Jason Margolis: I think there’s a real reluctance to create policy at this point. One reason is because as soon as you create the policy, the technology has advanced to make your policy irrelevant. The other thing is, people are scared to be on the wrong side of this. There’s a fear that if you come down too hard, or if you’re too skeptical on AI in your policy, that you’re going to lose students or customers. Ethical advancement versus financial advancement is probably one of the main tensions of human history, and here we are again.
Connect and Resources
Connect with our Guests
Dr. Jason Margolis: St. Bonaventure Profile | ResearchGate
Dr. Nicole Schilling: St. Bonaventure Profile | LinkedIn Profile
Resources Mentioned & Related Concepts
CPED (Carnegie Project on the Education Doctorate): The consortium mentioned by Dr. Schilling that is redesigning the Ed.D. to focus on solving complex problems of practice rather than just theoretical research.

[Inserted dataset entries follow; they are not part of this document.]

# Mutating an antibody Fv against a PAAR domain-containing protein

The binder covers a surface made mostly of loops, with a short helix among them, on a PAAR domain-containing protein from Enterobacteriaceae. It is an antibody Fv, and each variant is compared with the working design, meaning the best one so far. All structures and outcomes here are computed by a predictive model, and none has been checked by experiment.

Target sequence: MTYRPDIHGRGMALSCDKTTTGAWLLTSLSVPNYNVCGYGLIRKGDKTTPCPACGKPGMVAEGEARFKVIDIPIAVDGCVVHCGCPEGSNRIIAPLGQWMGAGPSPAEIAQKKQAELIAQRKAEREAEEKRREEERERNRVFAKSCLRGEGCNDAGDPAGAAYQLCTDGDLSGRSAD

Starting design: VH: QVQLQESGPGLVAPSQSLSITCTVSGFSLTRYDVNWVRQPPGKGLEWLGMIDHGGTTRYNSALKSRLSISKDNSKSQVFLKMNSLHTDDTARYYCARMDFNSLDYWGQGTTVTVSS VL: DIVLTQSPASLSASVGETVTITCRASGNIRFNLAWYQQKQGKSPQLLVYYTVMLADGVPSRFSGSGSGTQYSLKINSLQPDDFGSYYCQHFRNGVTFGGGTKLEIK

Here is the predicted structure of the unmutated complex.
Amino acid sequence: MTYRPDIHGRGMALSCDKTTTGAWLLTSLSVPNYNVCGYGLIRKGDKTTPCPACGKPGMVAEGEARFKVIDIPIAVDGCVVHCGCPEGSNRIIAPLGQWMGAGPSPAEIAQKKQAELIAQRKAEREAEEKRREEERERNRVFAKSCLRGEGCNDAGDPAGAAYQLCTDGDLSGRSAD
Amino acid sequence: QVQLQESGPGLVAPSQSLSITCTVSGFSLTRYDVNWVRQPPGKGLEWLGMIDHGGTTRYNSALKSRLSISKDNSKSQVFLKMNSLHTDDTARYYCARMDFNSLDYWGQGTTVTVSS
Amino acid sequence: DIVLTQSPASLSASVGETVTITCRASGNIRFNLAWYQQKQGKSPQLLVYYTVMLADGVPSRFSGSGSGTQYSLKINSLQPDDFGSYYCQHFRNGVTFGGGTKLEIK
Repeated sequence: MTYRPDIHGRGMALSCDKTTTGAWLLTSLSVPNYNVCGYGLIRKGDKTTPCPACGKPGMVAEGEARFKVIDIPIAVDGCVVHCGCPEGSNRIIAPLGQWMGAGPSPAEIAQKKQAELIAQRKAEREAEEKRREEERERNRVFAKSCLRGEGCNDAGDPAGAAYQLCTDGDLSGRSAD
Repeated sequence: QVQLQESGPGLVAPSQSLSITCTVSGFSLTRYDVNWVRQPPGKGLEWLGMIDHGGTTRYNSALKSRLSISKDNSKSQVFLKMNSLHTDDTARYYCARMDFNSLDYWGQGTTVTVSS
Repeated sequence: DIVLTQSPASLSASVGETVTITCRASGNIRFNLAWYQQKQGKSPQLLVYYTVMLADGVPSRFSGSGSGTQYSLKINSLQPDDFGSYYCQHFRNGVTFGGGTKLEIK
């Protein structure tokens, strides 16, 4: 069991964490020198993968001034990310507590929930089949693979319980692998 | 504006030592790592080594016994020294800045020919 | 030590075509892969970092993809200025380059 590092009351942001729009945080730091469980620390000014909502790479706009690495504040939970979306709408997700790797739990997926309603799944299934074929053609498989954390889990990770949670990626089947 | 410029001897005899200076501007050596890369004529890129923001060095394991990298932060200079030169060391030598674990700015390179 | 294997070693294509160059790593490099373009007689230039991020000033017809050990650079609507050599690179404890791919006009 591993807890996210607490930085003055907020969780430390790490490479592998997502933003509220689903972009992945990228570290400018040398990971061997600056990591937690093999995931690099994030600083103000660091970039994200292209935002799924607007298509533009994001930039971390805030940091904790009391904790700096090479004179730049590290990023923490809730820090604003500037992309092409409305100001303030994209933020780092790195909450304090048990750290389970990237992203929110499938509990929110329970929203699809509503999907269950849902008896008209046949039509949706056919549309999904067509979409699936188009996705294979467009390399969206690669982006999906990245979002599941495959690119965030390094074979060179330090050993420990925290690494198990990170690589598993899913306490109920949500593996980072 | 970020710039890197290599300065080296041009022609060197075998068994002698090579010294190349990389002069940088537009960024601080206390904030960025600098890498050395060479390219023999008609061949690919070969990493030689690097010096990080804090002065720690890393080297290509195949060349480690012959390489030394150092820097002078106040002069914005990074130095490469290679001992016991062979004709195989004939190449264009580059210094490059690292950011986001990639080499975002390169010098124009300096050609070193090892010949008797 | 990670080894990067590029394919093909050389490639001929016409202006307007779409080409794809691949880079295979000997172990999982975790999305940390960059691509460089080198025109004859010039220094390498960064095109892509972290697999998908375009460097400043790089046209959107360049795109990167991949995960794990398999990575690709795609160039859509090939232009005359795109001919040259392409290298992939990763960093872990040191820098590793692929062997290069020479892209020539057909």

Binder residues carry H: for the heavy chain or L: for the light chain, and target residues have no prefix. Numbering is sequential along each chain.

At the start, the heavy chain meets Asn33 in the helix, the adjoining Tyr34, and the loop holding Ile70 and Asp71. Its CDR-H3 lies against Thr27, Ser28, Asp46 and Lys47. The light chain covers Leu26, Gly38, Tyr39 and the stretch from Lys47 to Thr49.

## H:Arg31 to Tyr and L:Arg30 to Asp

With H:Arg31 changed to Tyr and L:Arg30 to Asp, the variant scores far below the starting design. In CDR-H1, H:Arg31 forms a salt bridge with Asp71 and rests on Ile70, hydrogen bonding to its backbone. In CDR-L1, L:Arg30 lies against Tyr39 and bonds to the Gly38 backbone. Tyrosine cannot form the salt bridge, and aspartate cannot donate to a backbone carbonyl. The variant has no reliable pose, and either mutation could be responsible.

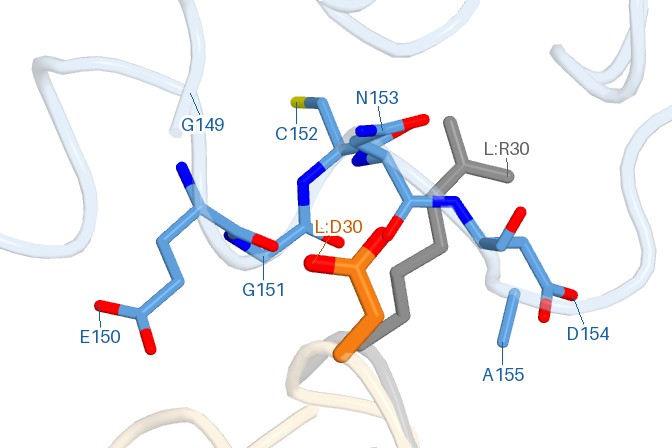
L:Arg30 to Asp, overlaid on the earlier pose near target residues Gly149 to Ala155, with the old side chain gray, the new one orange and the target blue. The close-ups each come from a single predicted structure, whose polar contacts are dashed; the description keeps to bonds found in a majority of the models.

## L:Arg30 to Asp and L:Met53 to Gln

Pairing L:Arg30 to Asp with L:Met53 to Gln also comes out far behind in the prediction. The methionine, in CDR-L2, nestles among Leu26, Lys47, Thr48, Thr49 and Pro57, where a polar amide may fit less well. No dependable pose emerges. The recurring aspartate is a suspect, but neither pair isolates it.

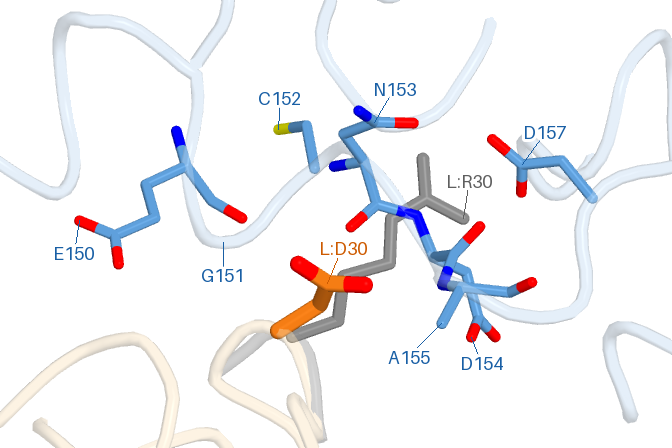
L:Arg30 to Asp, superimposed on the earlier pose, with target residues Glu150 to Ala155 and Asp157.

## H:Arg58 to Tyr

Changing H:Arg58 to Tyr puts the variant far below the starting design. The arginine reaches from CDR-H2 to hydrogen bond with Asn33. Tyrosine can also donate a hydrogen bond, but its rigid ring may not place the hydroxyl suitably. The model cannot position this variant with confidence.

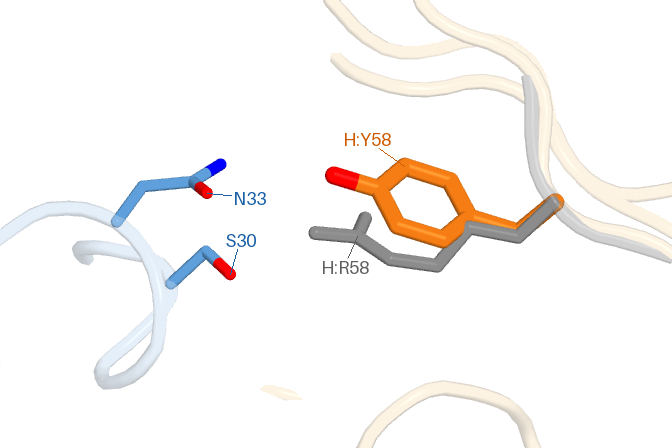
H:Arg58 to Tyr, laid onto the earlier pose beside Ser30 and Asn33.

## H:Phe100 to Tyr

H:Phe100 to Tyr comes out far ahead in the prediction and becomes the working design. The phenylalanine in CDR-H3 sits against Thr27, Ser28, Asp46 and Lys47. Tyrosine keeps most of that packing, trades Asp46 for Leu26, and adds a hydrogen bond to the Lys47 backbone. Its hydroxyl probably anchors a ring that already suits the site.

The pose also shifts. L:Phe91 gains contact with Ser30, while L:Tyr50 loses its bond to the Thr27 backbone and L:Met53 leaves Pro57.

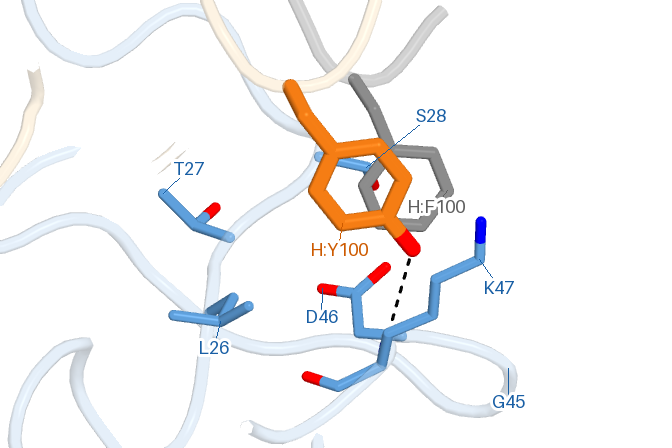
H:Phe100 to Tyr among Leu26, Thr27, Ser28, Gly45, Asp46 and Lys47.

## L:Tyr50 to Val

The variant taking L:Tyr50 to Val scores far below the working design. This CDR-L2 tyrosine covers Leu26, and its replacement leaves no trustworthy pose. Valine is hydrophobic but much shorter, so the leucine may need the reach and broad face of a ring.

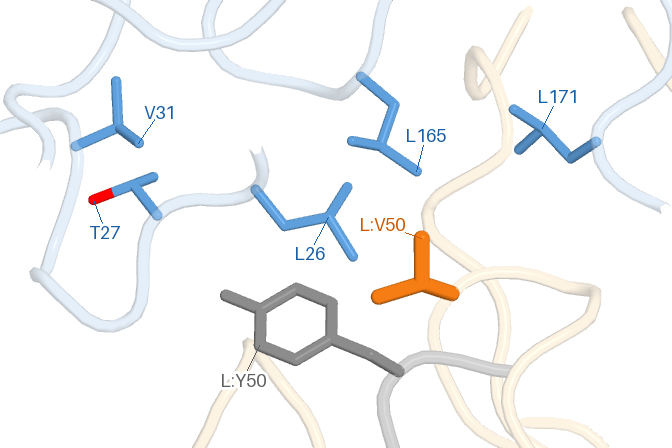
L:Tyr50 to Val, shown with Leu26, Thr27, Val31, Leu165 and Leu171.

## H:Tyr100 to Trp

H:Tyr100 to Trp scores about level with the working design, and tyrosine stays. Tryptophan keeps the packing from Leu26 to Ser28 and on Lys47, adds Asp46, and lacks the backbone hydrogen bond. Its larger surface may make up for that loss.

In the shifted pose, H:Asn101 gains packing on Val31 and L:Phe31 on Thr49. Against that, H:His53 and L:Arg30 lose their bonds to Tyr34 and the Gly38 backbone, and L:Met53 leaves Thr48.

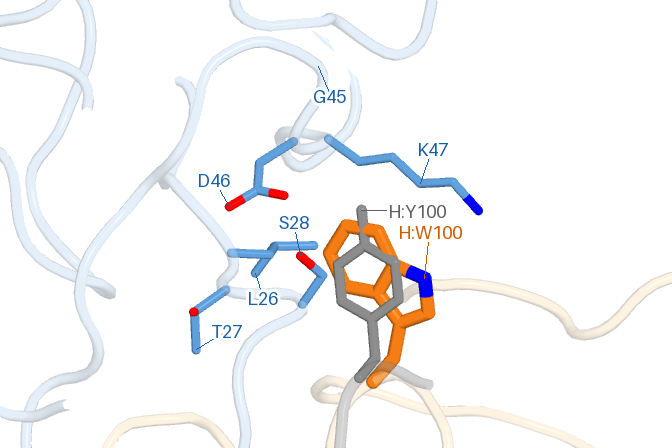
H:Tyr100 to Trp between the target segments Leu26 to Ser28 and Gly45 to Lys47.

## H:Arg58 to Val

Critical Friends: A professional learning model developed by the National School Reform Faculty where educators commit to questioning and critiquing each other’s work in a supportive, improvement-focused manner.
Problems of Practice: A core concept in modern educational leadership programs where research is applied to solve specific, contextual challenges in a school or district.
About the Guests
Dr. Jason Margolis is a Distinguished Professor and the Program Director for Educational Leadership at St. Bonaventure University. A former New York City high school English teacher, his research focuses on teacher leadership, school change, and complexity theory. Jason describes his teaching philosophy as the "ancient art of paying attention," and he brings a critical, human-centered lens to the adoption of new technologies. He is the author of numerous articles on teacher development.
Dr. Nicole Schilling is a Professor of Educational Leadership at St. Bonaventure University. With a background as a teacher in Columbus City Schools and an educational consultant for the Ohio Department of Education, Nicole specializes in the superintendency, school business officials, and online teaching and learning. She is a Quality Matters Master Reviewer and a dedicated "social constructivist" who believes in using technology to help students solve authentic problems of practice. Her recent work includes research on superintendent resilience and editing the upcoming book, Problems of Practice: Case Studies of the Superintendency.